What needs to be done:
All that should be output is the block of lines below from the line with "Can neutral amides" to the line with "What does reversing", both included, exactly as written.

Excerpts from a dataset:
........
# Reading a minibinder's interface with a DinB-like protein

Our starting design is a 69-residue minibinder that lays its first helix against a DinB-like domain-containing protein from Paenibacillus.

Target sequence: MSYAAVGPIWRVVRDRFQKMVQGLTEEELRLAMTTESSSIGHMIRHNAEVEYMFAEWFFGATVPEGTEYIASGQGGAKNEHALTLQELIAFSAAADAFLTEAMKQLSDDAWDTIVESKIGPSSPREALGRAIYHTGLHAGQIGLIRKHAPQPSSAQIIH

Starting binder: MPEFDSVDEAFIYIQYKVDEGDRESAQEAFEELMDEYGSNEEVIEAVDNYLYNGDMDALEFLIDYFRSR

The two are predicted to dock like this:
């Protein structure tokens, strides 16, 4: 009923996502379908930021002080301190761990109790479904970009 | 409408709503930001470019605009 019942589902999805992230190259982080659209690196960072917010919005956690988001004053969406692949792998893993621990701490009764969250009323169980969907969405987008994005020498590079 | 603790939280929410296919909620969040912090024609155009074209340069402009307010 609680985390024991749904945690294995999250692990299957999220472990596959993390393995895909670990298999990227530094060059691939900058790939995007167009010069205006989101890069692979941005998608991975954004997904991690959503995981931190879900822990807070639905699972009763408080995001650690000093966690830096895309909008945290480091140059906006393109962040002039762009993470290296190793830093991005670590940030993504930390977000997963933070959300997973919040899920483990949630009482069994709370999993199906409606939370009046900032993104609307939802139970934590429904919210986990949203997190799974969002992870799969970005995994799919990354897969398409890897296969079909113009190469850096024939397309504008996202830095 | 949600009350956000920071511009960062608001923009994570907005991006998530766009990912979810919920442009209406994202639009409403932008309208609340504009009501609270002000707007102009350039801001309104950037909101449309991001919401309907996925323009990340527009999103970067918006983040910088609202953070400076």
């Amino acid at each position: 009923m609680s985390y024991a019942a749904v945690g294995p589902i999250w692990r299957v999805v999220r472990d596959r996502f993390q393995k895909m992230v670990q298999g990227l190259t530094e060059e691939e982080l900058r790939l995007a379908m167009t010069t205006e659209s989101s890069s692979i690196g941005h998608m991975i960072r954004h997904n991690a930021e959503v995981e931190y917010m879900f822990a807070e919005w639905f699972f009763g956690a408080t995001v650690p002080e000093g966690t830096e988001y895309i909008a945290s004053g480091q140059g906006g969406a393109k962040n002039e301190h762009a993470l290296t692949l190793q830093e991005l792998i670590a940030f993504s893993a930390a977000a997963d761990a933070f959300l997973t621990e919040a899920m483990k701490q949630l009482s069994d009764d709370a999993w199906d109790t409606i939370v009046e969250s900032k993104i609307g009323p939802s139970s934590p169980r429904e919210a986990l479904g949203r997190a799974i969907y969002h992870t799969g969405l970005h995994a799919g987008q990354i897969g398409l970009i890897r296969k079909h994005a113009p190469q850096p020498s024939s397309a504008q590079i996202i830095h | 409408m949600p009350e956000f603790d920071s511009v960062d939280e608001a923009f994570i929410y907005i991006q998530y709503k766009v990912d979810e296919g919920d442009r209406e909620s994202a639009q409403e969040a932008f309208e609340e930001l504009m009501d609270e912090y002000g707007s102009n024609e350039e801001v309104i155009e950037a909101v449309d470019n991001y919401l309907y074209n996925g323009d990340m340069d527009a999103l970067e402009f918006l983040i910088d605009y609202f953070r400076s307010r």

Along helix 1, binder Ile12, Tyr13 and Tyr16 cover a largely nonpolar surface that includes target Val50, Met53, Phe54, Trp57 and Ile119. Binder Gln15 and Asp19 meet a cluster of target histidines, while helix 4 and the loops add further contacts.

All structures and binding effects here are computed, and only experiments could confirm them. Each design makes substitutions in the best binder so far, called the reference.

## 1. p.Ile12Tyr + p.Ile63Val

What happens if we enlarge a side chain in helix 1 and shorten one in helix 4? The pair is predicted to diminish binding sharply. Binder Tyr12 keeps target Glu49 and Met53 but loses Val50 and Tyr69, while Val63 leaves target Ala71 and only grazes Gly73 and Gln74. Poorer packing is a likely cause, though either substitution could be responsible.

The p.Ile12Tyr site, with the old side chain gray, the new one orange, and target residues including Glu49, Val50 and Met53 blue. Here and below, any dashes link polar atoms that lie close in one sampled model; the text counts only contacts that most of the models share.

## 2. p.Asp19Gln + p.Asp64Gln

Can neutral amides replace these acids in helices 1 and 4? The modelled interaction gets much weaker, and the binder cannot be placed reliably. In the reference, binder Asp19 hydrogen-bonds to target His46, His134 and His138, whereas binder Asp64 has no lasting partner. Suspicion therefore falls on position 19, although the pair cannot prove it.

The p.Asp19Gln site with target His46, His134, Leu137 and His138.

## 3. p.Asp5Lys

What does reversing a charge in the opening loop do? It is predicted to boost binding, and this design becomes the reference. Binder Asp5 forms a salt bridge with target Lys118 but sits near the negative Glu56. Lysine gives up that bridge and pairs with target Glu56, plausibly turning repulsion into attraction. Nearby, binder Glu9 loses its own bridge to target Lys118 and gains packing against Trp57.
........
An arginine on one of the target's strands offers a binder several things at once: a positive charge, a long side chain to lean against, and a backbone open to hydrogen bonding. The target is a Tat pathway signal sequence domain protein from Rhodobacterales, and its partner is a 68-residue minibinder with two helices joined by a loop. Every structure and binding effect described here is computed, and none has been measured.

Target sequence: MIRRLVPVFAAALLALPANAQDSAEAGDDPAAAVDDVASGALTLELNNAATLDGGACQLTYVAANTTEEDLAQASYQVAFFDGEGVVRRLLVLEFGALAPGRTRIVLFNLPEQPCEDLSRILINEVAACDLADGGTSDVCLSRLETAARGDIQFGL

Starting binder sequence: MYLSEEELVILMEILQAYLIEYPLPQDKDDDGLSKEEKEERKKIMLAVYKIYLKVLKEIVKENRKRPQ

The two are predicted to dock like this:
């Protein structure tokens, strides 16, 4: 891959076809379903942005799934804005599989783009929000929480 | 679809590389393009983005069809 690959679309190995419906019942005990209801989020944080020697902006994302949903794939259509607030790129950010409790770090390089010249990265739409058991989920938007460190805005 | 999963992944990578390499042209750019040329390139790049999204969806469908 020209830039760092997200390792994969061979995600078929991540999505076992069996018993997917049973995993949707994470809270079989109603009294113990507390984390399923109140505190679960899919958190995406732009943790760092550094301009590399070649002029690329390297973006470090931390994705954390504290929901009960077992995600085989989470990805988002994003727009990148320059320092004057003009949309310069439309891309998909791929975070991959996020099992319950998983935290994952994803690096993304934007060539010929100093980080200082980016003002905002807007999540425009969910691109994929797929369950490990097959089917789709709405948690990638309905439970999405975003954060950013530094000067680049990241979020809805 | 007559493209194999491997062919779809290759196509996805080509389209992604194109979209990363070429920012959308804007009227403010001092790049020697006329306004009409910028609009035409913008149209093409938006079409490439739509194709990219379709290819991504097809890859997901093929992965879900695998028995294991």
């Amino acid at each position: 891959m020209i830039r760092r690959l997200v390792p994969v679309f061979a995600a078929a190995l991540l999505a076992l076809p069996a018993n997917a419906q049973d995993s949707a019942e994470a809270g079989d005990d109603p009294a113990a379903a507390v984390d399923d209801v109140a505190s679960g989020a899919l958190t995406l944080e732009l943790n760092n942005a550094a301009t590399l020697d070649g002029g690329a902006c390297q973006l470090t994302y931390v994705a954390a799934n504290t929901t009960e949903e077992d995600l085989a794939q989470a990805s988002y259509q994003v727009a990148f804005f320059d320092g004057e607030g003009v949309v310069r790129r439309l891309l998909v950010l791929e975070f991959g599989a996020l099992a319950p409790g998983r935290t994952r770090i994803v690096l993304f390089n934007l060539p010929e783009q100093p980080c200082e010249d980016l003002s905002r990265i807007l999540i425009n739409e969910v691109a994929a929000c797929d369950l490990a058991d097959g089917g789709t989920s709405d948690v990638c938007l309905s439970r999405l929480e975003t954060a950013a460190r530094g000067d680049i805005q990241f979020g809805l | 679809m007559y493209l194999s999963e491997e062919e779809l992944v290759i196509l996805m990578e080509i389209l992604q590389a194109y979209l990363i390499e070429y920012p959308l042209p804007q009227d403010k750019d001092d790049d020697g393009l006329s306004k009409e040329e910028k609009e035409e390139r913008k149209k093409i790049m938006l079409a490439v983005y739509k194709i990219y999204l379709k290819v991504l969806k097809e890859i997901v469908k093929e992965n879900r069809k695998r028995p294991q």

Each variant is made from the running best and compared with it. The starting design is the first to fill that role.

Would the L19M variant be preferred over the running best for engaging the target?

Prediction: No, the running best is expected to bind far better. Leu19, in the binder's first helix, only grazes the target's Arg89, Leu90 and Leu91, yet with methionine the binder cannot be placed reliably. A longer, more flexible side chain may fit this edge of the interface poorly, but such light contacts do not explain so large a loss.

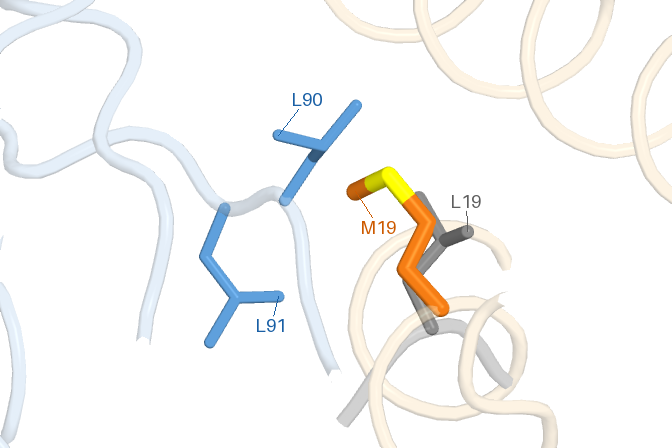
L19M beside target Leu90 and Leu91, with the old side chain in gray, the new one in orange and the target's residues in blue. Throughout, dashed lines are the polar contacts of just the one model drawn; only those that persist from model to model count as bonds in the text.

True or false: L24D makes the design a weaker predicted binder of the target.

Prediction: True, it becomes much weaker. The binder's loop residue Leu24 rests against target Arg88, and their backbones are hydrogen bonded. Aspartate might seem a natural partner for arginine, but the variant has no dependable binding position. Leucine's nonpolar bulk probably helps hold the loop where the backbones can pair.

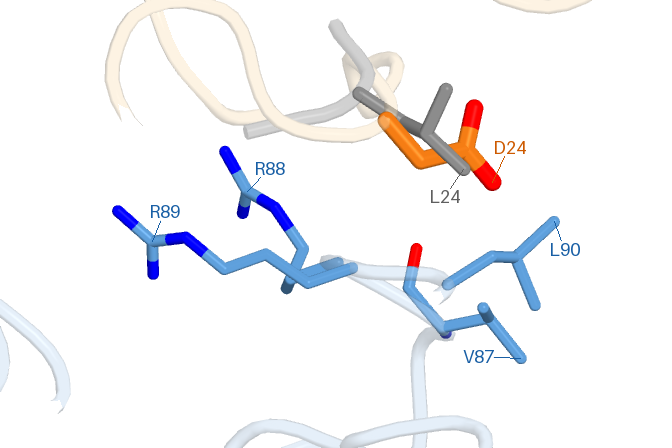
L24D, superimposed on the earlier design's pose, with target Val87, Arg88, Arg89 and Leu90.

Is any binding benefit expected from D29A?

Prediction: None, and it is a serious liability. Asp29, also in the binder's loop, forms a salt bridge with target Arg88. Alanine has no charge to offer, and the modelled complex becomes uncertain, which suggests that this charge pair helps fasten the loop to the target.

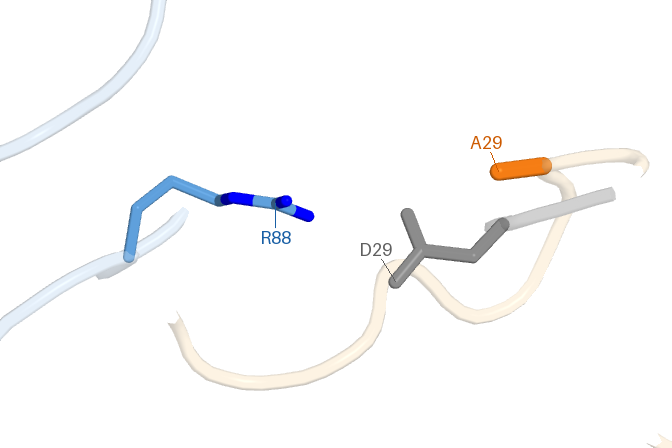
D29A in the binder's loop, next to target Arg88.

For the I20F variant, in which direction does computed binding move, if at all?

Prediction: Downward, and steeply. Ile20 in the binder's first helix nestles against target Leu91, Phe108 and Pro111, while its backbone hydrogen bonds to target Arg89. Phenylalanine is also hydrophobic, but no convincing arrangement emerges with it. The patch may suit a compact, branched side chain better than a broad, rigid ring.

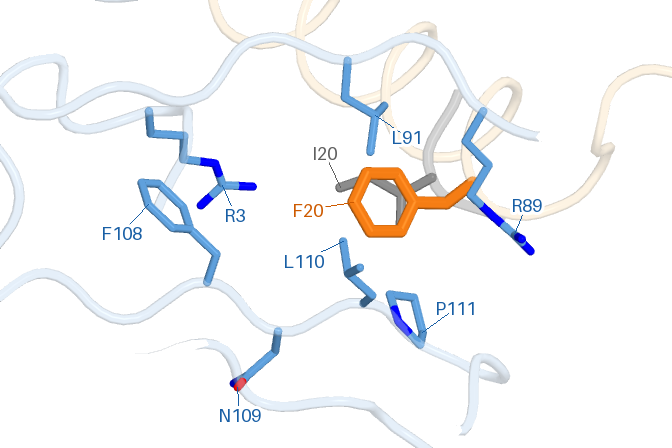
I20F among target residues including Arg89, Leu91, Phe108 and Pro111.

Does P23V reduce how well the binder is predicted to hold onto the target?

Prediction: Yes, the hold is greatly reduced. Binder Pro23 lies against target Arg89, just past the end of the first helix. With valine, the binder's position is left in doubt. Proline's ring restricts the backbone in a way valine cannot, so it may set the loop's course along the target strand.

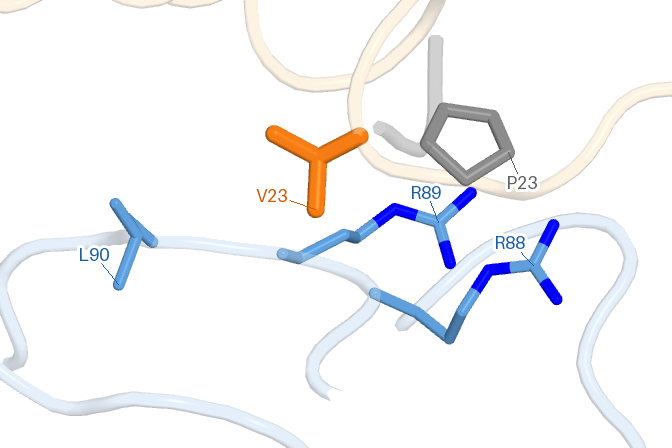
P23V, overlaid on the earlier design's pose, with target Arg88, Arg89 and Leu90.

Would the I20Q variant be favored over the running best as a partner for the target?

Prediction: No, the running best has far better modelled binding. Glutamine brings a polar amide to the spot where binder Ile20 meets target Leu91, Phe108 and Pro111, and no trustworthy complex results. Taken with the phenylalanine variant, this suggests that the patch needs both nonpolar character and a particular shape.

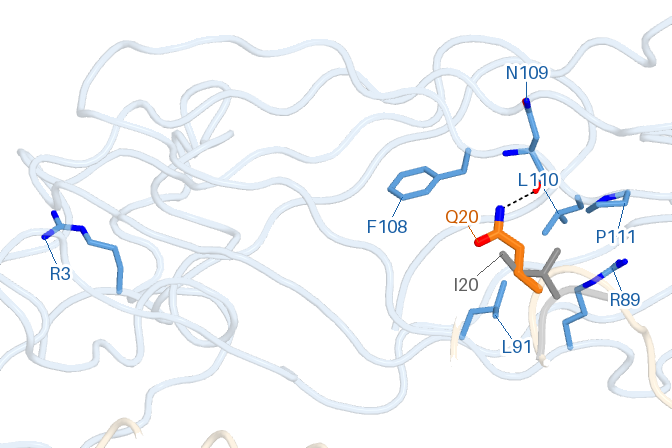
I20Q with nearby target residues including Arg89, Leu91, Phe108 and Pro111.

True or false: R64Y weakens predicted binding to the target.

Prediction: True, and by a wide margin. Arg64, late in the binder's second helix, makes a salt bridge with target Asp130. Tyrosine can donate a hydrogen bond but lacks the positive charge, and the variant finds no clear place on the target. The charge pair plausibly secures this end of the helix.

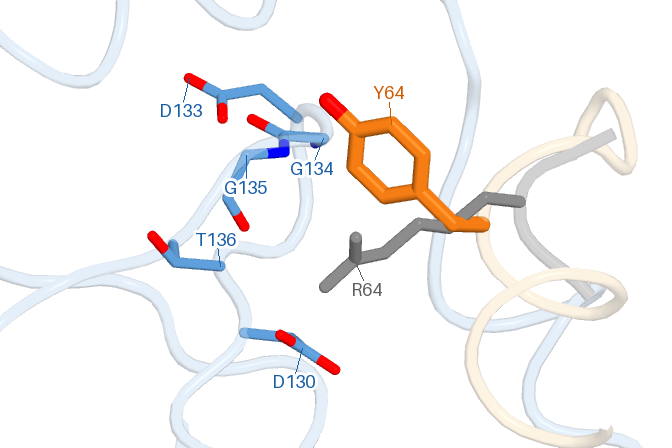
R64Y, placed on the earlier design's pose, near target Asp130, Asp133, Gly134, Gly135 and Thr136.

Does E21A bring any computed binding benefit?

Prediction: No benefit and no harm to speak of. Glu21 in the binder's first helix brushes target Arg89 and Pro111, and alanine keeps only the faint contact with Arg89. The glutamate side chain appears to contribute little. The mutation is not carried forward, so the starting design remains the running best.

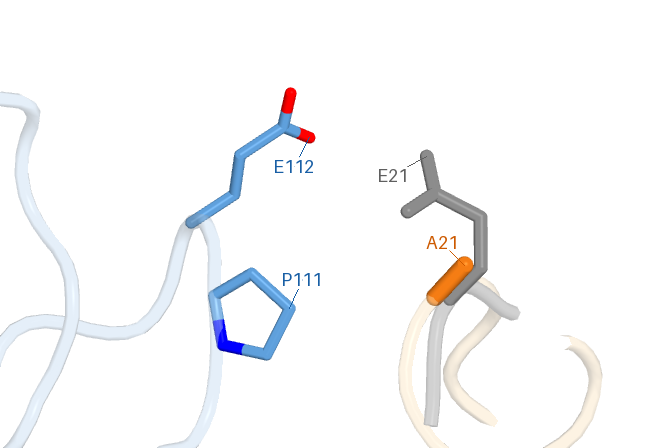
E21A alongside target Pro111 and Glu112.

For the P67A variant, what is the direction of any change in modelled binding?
........
Task answer:
Can neutral amides replace these acids in helices 1 and 4? The modelled interaction gets much weaker, and the binder cannot be placed reliably. In the reference, binder Asp19 hydrogen-bonds to target His46, His134 and His138, whereas binder Asp64 has no lasting partner. Suspicion therefore falls on position 19, although the pair cannot prove it.

The p.Asp19Gln site with target His46, His134, Leu137 and His138.

## 3. p.Asp5Lys

What does reversing a charge in the opening loop do? It is predicted to boost binding, and this design becomes the reference. Binder Asp5 forms a salt bridge with target Lys118 but sits near the negative Glu56. Lysine gives up that bridge and pairs with target Glu56, plausibly turning repulsion into attraction. Nearby, binder Glu9 loses its own bridge to target Lys118 and gains packing against Trp57.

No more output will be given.